| Work instruction |
From the listing below, extract every line in which the word "MKIVKKMALAMVIALPAFAHAGEAKVKWHDFNDYRDVRPGNNSPKGAFHKNVAKSFEKHFNKLAEQLPDGYTFNVEVTELDLAGDVRFGTMNELRIIKPIYFPRIDLNYSITDKDGKVISEAKDVKLKDMGFMDRMKMGRDEAYYYDKRLISDWFEDELLPSLNLGE" appears.

-------- Records for processing

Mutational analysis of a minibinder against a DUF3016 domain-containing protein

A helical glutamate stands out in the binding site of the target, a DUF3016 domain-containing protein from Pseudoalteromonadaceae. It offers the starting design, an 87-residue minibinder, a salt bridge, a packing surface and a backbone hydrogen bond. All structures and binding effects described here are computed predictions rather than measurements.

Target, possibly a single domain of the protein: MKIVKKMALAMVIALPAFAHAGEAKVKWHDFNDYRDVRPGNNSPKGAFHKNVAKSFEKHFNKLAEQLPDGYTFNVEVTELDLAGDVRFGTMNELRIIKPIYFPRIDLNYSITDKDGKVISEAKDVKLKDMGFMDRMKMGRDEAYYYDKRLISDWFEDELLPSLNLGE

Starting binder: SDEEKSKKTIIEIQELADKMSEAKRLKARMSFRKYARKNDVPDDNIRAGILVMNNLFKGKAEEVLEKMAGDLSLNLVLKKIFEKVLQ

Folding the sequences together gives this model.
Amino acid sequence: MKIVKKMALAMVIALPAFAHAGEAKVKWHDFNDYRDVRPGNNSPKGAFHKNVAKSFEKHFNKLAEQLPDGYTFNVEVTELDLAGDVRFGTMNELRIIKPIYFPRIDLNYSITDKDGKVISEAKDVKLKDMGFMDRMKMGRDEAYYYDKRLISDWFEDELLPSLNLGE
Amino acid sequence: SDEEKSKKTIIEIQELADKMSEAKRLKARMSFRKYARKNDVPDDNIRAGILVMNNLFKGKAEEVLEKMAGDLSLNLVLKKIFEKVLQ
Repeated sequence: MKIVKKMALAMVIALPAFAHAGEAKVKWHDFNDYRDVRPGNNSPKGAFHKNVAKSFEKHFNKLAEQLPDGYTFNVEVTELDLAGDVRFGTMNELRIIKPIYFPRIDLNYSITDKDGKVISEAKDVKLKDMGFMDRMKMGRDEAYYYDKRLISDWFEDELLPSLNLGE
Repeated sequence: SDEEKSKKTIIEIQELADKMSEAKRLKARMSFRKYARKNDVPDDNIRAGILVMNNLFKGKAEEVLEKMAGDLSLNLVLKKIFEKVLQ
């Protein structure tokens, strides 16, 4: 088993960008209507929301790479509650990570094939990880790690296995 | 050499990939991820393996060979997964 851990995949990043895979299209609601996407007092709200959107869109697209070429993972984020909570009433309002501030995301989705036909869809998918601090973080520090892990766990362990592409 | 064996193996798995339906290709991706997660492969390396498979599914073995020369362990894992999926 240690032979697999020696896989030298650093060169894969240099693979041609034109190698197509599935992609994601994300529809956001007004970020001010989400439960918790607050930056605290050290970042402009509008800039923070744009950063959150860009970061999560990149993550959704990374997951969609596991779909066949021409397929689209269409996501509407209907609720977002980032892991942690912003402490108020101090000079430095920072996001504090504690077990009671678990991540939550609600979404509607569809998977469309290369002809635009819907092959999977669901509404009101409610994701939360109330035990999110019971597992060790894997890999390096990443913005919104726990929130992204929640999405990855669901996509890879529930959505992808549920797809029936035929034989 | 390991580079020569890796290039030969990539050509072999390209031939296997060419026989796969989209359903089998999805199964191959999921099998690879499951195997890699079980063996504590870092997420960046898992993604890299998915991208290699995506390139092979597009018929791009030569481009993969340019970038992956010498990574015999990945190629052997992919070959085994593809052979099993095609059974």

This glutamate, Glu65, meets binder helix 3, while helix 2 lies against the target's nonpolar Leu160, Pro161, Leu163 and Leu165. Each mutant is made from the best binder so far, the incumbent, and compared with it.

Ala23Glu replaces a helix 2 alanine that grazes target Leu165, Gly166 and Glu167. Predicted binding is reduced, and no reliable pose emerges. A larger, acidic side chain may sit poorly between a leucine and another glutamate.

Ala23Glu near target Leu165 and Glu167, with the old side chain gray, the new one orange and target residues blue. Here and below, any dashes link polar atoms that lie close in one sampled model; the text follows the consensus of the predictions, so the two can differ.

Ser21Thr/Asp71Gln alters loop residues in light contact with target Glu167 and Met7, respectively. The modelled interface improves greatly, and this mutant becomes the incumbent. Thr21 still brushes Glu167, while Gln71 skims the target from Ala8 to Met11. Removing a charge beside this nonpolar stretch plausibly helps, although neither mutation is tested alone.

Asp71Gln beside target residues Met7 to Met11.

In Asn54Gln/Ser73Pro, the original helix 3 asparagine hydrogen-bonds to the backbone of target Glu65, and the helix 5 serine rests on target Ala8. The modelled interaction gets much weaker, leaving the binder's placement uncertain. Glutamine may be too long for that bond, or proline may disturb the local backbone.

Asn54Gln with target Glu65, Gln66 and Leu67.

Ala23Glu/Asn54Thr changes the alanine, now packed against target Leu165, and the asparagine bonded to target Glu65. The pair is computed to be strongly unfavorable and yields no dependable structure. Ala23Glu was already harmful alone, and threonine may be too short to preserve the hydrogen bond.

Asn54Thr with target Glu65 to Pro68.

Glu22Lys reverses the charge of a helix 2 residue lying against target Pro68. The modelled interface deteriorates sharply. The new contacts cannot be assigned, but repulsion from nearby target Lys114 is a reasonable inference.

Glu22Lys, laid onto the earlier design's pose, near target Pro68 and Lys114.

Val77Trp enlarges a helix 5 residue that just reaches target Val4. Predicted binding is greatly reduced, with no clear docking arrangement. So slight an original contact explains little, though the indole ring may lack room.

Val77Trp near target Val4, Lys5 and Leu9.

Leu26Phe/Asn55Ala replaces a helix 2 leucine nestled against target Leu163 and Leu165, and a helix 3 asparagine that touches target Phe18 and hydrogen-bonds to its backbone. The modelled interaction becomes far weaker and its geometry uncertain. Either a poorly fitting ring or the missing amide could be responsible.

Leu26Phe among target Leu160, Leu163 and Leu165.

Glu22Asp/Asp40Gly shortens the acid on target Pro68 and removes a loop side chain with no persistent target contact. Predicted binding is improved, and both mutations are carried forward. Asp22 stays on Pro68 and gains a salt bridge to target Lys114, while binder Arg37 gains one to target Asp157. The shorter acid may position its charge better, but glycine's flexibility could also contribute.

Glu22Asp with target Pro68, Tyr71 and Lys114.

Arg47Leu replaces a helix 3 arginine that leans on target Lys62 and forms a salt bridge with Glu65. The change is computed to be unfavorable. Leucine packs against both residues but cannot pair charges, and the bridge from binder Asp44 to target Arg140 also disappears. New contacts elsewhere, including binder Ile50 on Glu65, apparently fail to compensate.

----------------
-------- Records for processing

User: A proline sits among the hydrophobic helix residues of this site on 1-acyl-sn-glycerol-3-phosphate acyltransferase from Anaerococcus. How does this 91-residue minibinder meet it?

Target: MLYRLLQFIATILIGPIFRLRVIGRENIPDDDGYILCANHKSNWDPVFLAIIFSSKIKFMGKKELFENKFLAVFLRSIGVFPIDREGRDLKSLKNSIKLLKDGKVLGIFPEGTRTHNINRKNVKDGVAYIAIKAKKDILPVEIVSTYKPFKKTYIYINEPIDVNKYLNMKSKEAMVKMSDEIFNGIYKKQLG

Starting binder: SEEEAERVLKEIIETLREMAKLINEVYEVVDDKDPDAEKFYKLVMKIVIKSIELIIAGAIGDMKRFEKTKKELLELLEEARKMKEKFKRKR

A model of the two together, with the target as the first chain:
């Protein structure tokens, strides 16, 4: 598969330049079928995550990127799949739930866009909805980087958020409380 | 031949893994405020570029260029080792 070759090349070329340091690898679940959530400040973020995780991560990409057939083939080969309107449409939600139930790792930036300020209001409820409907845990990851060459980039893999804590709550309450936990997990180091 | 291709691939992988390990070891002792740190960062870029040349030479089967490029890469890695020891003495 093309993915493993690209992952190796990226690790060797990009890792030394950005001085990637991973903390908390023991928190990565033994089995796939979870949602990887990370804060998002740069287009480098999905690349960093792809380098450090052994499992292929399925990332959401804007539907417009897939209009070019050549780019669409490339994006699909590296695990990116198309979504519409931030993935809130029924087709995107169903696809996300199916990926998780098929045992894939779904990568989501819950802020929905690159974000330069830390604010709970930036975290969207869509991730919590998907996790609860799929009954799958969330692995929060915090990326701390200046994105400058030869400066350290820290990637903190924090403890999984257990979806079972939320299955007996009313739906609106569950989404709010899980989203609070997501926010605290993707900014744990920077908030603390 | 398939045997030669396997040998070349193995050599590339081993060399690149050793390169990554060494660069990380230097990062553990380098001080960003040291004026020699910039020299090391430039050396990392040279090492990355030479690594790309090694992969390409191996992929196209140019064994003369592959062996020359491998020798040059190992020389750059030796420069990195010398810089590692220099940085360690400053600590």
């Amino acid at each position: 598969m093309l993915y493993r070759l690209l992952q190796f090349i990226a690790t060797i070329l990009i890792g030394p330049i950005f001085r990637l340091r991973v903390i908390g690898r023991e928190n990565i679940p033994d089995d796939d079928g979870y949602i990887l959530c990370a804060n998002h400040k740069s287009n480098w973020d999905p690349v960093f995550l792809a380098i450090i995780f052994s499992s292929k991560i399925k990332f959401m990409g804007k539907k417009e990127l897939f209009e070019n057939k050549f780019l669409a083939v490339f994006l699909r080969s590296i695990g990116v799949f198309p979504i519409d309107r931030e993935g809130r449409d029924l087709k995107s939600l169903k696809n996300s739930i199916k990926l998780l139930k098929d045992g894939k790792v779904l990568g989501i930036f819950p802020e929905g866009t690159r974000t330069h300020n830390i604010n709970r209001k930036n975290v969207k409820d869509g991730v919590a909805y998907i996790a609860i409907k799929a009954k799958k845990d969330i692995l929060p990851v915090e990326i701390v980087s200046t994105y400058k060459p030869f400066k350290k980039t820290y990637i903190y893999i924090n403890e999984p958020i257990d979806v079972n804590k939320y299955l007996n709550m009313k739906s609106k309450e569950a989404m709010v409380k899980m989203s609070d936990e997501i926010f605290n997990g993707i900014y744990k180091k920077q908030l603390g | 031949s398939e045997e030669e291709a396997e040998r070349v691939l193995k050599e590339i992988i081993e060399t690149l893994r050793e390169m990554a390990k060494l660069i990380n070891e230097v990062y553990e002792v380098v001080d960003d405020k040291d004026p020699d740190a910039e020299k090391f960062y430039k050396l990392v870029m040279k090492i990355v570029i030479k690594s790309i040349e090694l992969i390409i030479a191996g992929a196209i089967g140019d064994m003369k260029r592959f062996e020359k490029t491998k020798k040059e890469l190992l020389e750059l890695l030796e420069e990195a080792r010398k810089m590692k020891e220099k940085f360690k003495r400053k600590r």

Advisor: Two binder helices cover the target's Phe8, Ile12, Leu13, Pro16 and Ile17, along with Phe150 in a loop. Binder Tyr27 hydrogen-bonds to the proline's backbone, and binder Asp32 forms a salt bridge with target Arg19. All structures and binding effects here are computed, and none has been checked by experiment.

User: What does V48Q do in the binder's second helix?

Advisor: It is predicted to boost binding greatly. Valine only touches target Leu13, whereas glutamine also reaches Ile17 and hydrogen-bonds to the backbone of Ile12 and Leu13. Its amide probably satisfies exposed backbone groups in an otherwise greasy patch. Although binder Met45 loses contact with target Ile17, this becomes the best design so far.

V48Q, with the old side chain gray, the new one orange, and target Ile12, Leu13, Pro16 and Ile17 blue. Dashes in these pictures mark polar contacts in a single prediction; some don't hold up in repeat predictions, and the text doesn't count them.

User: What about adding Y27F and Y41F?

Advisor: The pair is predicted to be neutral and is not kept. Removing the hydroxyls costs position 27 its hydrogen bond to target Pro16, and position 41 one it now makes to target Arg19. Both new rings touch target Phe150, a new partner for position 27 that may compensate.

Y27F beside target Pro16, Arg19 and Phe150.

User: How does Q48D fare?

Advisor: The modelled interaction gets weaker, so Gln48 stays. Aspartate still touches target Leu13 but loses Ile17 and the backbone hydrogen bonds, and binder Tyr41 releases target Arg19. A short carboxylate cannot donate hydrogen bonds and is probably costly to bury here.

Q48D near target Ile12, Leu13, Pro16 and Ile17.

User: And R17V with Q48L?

----------------

| Completed task |
Target, possibly a single domain of the protein: MKIVKKMALAMVIALPAFAHAGEAKVKWHDFNDYRDVRPGNNSPKGAFHKNVAKSFEKHFNKLAEQLPDGYTFNVEVTELDLAGDVRFGTMNELRIIKPIYFPRIDLNYSITDKDGKVISEAKDVKLKDMGFMDRMKMGRDEAYYYDKRLISDWFEDELLPSLNLGE
Amino acid sequence: MKIVKKMALAMVIALPAFAHAGEAKVKWHDFNDYRDVRPGNNSPKGAFHKNVAKSFEKHFNKLAEQLPDGYTFNVEVTELDLAGDVRFGTMNELRIIKPIYFPRIDLNYSITDKDGKVISEAKDVKLKDMGFMDRMKMGRDEAYYYDKRLISDWFEDELLPSLNLGE
Repeated sequence: MKIVKKMALAMVIALPAFAHAGEAKVKWHDFNDYRDVRPGNNSPKGAFHKNVAKSFEKHFNKLAEQLPDGYTFNVEVTELDLAGDVRFGTMNELRIIKPIYFPRIDLNYSITDKDGKVISEAKDVKLKDMGFMDRMKMGRDEAYYYDKRLISDWFEDELLPSLNLGE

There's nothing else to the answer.